### Records from a collection
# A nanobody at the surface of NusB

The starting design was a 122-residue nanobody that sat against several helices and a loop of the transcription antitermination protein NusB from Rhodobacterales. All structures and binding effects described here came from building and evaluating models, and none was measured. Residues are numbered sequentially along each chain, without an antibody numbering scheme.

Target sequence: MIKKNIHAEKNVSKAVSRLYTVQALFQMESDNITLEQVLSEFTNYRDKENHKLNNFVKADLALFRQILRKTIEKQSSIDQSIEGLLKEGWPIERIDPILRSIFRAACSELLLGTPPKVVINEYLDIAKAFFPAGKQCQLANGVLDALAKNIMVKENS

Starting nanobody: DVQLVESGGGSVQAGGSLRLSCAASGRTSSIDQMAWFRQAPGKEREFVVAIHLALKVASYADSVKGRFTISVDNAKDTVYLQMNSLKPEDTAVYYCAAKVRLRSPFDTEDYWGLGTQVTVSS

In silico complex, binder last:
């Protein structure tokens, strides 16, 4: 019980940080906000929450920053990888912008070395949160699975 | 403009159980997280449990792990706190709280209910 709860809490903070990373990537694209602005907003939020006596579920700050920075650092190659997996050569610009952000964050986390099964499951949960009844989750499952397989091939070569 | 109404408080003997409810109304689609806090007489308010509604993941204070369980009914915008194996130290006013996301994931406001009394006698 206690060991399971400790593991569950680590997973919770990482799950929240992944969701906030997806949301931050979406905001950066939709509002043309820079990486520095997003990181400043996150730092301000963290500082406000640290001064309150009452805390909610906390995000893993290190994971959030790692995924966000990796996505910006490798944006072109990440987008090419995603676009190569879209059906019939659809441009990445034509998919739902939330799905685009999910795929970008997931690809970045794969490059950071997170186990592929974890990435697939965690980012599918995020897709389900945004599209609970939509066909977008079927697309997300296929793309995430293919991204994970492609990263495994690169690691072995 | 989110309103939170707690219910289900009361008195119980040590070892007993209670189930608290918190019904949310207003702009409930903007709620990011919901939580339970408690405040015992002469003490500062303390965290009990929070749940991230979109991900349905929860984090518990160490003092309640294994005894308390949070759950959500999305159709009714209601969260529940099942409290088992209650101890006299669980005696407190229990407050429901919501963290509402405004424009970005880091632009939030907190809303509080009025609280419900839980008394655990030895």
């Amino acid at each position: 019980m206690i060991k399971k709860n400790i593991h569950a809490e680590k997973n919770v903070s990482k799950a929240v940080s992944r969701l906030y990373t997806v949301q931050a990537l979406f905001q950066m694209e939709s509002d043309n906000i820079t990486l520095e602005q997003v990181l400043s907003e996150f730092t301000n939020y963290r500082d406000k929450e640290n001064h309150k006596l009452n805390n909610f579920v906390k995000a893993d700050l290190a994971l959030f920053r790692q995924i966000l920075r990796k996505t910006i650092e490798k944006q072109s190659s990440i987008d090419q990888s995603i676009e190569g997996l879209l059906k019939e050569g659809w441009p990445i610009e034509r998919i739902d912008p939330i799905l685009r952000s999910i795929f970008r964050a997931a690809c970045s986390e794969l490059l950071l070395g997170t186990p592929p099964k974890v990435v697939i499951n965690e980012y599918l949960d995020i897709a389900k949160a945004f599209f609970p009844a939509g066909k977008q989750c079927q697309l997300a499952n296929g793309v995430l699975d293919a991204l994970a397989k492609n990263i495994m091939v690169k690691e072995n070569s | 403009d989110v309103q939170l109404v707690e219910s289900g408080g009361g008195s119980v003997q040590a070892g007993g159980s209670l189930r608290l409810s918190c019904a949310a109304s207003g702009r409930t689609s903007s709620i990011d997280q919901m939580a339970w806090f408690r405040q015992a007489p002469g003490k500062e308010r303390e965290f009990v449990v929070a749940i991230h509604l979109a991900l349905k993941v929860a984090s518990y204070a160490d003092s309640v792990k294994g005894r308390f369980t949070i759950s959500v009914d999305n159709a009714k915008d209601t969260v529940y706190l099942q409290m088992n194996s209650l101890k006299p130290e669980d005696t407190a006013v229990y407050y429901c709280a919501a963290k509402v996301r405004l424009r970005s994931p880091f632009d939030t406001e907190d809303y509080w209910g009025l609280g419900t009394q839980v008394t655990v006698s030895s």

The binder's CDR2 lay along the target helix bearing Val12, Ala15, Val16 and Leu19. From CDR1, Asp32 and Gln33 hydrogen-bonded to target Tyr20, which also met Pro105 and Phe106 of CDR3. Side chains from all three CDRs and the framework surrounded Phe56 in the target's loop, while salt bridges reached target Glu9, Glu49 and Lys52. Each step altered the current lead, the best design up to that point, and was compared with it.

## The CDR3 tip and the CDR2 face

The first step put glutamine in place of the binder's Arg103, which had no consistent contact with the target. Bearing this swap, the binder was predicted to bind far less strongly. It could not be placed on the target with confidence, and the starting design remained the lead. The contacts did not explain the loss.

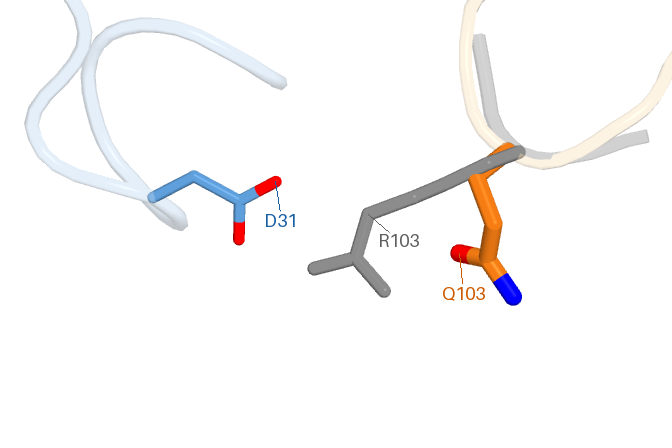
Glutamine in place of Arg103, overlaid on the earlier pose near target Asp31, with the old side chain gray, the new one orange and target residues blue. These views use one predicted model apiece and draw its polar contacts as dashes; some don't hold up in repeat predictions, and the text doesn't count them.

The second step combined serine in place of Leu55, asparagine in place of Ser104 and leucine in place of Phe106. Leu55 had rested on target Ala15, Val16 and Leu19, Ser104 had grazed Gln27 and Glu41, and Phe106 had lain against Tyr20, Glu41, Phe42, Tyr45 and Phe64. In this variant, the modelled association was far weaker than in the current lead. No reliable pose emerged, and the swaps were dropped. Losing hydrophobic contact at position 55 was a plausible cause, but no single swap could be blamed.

### Task directions
Start at the first line of the entries above. Set down each line exactly through the one with "The starting design was", and stop there.

### Written response
# A nanobody at the surface of NusB

The starting design was a 122-residue nanobody that sat against several helices and a loop of the transcription antitermination protein NusB from Rhodobacterales. All structures and binding effects described here came from building and evaluating models, and none was measured. Residues are numbered sequentially along each chain, without an antibody numbering scheme.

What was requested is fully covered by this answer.